Her amazement at the Rebbe’s memory did not keep Mrs. Cardin from asking the question that had been on her mind. In light of the perestroika introduced by Mikhael Gorbachov, there were forces in the American Congress pushing for the repeal of the Jackson-Vanik amendment instituted to protect human rights and largely Jewish rights in the Soviet Union. “Should the National Conference for Soviet Jewry support this move?” she asked.

“Must the decision be made immediately?” the Rebbe replied.

“No,” Mrs. Cardin conceded.

“Then wait,” the Rebbe responded. “Although there has just been an election, it is not clear in whose hands the power rests. Wait until the time a decision must be made, and then get the most information you can from both inside and outside the Soviet Union. May G‑d help you make the right decision.”

At the time, the Rebbe’s words were difficult to fathom; Gorbachov was at the height of his power. But in the subsequent years, with the abortive Red Army Coup, the collapse of the Soviet Union, and Gorbachov’s loss of status, Mrs. Cardin was able to appreciate the visionary nature of the Rebbe’s words.


In the late 1960s, the Russian government began letting out a trickle of Jewish emigrants. Some of these found their way to the United States. Of those who settled in New York, several families chose to live in Crown Heights. Most of these Jews weren’t observant at all, let alone chassidic. They were drawn to the neighborhood because of the relatively cheap housing, and the lively relief agencies which the Lubavitch community had set up to help them.

One of those who settled in Crown Heights was a doctor in his 30s. He had been very successful in Russia, but had left for the States to maximize his opportunities.

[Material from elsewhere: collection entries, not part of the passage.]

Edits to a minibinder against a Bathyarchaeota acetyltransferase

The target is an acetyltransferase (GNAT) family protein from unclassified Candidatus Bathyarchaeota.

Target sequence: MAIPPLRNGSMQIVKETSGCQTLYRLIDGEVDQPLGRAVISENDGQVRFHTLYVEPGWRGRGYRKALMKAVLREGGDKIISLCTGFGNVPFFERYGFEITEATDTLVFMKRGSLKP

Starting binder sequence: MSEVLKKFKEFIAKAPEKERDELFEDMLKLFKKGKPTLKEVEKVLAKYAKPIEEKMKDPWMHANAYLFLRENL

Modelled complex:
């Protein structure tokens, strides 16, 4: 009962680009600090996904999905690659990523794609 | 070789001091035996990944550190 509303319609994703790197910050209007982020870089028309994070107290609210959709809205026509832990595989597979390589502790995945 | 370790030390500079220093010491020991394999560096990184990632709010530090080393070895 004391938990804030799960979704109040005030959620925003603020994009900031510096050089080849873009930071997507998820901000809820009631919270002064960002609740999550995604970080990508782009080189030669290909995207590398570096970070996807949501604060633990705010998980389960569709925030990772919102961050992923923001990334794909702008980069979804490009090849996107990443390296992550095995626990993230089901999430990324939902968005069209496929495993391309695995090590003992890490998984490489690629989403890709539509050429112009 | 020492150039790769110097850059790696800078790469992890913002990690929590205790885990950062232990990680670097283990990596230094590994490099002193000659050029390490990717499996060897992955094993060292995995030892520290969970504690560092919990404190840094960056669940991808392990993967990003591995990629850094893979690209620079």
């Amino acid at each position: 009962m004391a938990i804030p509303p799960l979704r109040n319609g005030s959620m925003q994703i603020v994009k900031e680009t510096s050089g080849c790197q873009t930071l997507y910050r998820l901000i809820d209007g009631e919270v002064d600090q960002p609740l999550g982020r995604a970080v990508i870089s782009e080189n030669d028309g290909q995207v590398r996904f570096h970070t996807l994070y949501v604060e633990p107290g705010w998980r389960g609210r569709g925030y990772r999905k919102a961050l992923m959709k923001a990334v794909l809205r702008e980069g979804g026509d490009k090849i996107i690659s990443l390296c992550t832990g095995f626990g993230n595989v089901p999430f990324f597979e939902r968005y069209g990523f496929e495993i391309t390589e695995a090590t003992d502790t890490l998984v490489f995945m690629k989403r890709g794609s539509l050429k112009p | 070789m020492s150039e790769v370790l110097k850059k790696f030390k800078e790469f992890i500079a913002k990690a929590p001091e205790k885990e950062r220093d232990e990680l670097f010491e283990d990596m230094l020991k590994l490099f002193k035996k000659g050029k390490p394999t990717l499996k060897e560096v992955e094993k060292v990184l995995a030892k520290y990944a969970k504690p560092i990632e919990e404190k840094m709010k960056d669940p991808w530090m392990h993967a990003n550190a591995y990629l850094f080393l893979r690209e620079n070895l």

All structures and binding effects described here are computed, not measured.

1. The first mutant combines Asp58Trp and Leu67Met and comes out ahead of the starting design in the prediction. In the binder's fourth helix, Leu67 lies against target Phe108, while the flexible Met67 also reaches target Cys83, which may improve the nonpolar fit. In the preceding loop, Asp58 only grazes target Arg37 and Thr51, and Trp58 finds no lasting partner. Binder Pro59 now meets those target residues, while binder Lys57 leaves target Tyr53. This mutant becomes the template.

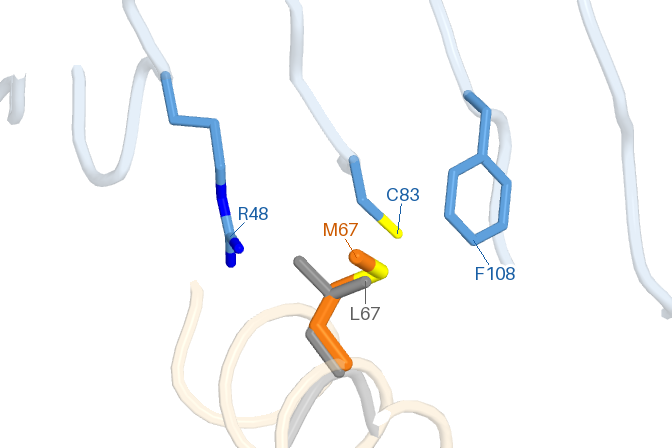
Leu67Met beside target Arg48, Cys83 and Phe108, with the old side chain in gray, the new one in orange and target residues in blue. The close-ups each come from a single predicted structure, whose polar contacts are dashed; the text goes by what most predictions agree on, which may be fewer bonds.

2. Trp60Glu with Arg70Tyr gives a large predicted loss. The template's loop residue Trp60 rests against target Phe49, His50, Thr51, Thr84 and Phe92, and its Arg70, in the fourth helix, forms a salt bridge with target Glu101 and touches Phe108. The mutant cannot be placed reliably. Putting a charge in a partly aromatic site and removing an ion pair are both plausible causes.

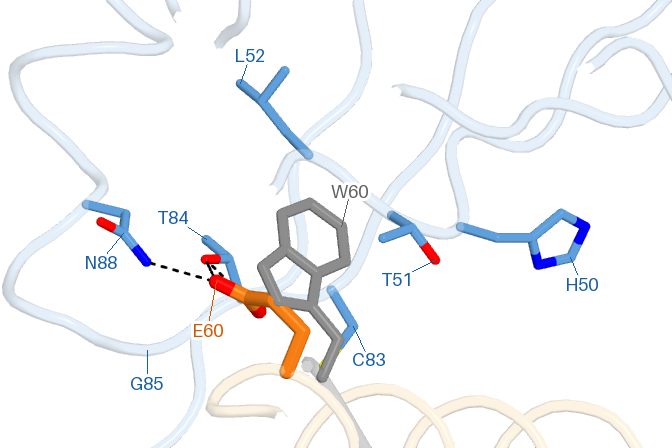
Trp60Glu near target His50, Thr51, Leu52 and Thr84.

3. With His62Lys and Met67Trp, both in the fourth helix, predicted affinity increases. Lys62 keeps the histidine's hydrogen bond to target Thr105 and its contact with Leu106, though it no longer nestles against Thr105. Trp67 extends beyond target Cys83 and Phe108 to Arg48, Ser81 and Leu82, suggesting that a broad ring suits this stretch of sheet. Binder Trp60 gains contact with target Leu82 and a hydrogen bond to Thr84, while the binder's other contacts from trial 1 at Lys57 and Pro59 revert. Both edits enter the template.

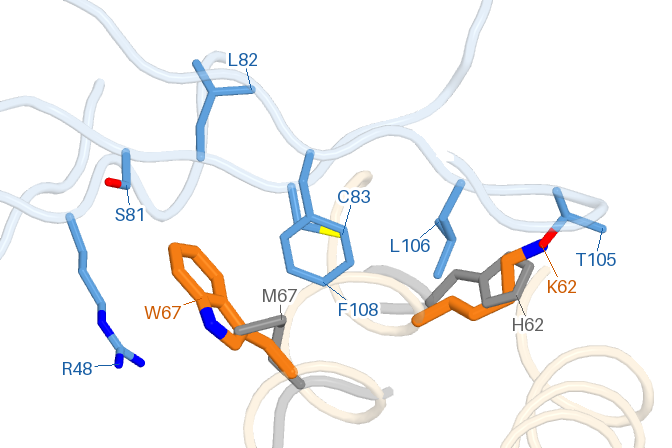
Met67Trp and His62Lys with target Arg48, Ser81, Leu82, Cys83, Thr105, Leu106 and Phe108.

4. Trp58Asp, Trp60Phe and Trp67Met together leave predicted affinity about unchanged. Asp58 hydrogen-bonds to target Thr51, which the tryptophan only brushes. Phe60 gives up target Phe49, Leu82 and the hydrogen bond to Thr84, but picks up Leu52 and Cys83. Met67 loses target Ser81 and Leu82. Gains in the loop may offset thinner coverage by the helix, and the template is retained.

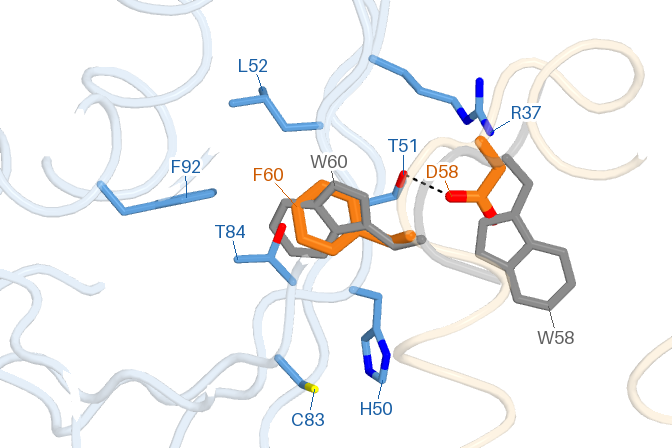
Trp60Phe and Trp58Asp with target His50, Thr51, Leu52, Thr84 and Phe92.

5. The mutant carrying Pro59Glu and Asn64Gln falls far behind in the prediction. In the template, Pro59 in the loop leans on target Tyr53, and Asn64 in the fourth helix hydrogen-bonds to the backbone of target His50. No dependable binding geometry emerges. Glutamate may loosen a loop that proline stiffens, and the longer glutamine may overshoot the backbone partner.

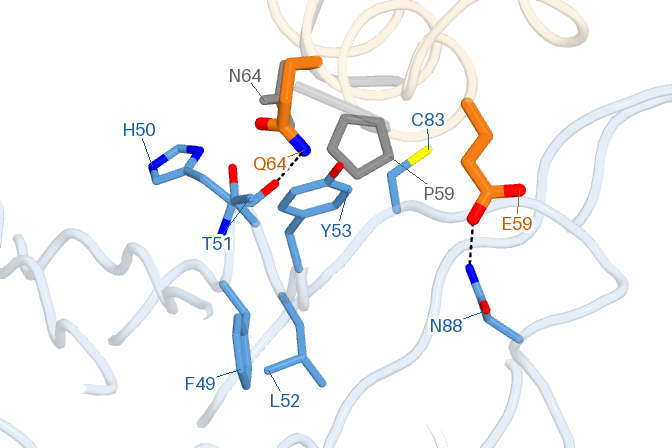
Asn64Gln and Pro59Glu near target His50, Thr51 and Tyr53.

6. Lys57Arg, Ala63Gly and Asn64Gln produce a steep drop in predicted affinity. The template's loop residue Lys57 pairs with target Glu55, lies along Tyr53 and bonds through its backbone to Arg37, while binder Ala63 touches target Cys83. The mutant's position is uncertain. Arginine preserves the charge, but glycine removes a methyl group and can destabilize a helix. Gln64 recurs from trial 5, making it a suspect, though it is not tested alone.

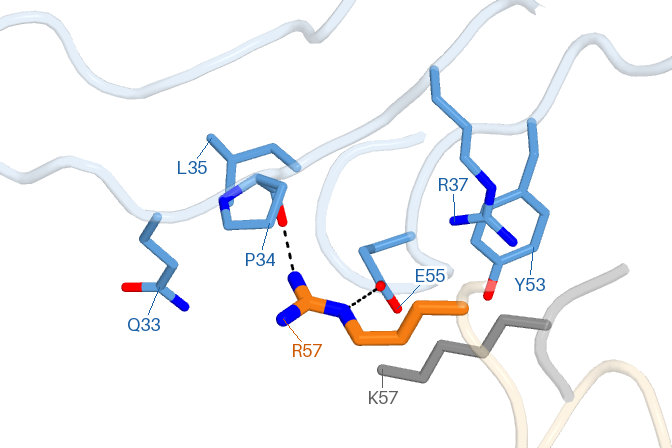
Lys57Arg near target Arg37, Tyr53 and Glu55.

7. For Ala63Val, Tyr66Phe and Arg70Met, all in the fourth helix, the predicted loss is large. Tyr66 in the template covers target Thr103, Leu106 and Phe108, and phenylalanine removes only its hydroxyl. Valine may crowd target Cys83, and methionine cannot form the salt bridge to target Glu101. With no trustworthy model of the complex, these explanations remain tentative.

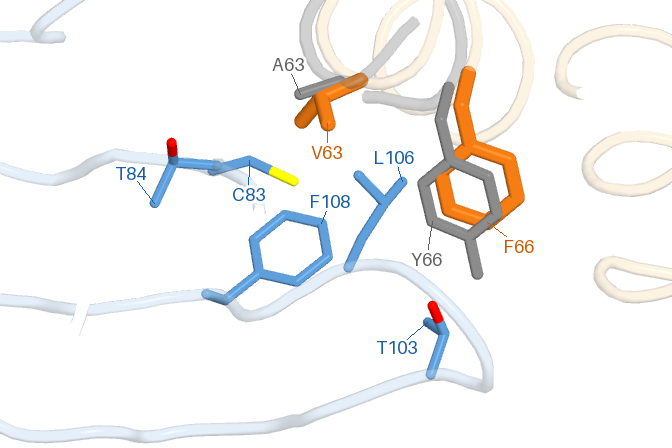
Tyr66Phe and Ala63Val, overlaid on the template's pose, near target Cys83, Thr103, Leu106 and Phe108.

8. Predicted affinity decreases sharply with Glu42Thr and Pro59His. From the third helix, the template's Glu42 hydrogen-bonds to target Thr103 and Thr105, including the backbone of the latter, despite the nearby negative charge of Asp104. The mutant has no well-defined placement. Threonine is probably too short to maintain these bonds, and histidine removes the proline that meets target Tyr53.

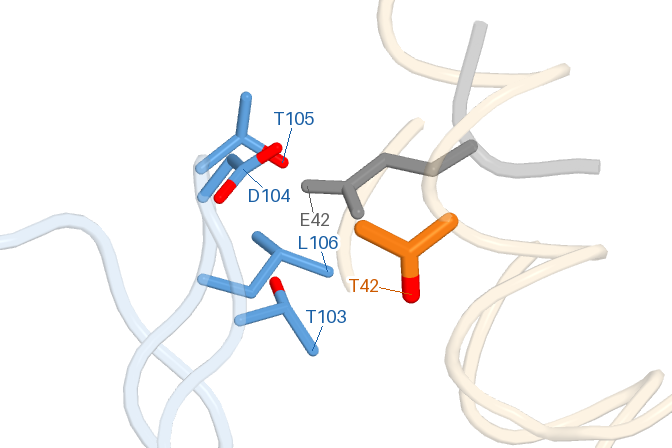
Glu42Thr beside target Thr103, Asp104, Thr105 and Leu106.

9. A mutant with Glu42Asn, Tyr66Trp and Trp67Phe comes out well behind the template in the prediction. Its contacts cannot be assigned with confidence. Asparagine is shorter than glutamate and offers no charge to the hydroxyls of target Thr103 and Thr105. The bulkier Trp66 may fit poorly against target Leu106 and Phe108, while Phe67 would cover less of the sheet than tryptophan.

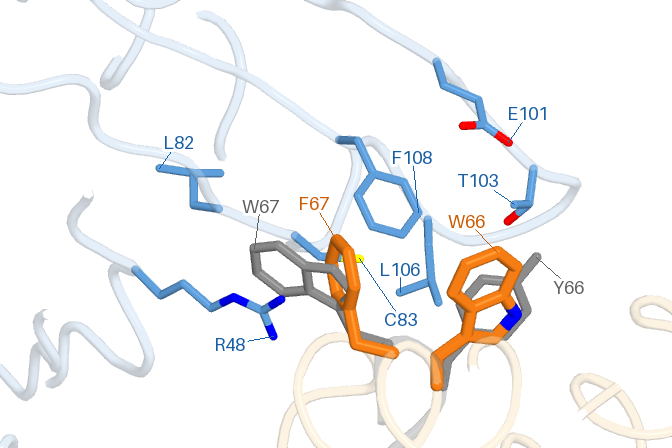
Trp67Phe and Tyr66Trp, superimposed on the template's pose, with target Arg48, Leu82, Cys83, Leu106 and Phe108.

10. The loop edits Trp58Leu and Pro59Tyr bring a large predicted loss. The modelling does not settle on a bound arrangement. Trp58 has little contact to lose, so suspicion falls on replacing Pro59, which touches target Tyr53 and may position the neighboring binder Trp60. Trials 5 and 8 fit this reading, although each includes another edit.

Unfortunately, his dreams had not been fulfilled. On the contrary, he was having difficulty receiving a license to practice in the States, and adjusting to the new environment presented challenge after challenge.

At one point, close to despair, he took a stroll along Eastern Parkway, his thoughts on suicide.

How would he do it? Should he step in front of a car as it was speeding down the parkway? Or should he walk to Prospect Park, where he was likely to be mugged?

As he wandered with these dark ideas in mind, a car pulled up to the curb in front of him. The passenger rolled down the window and looked at him with warm, penetrating eyes. Not a word was said, but something inside the doctor changed; he felt recharged, ready to take on life’s challenges again. And soon his fortunes also changed. He received his license, began to practice, and was able to build his life anew.

Without saying a word, the Rebbe had saved a life.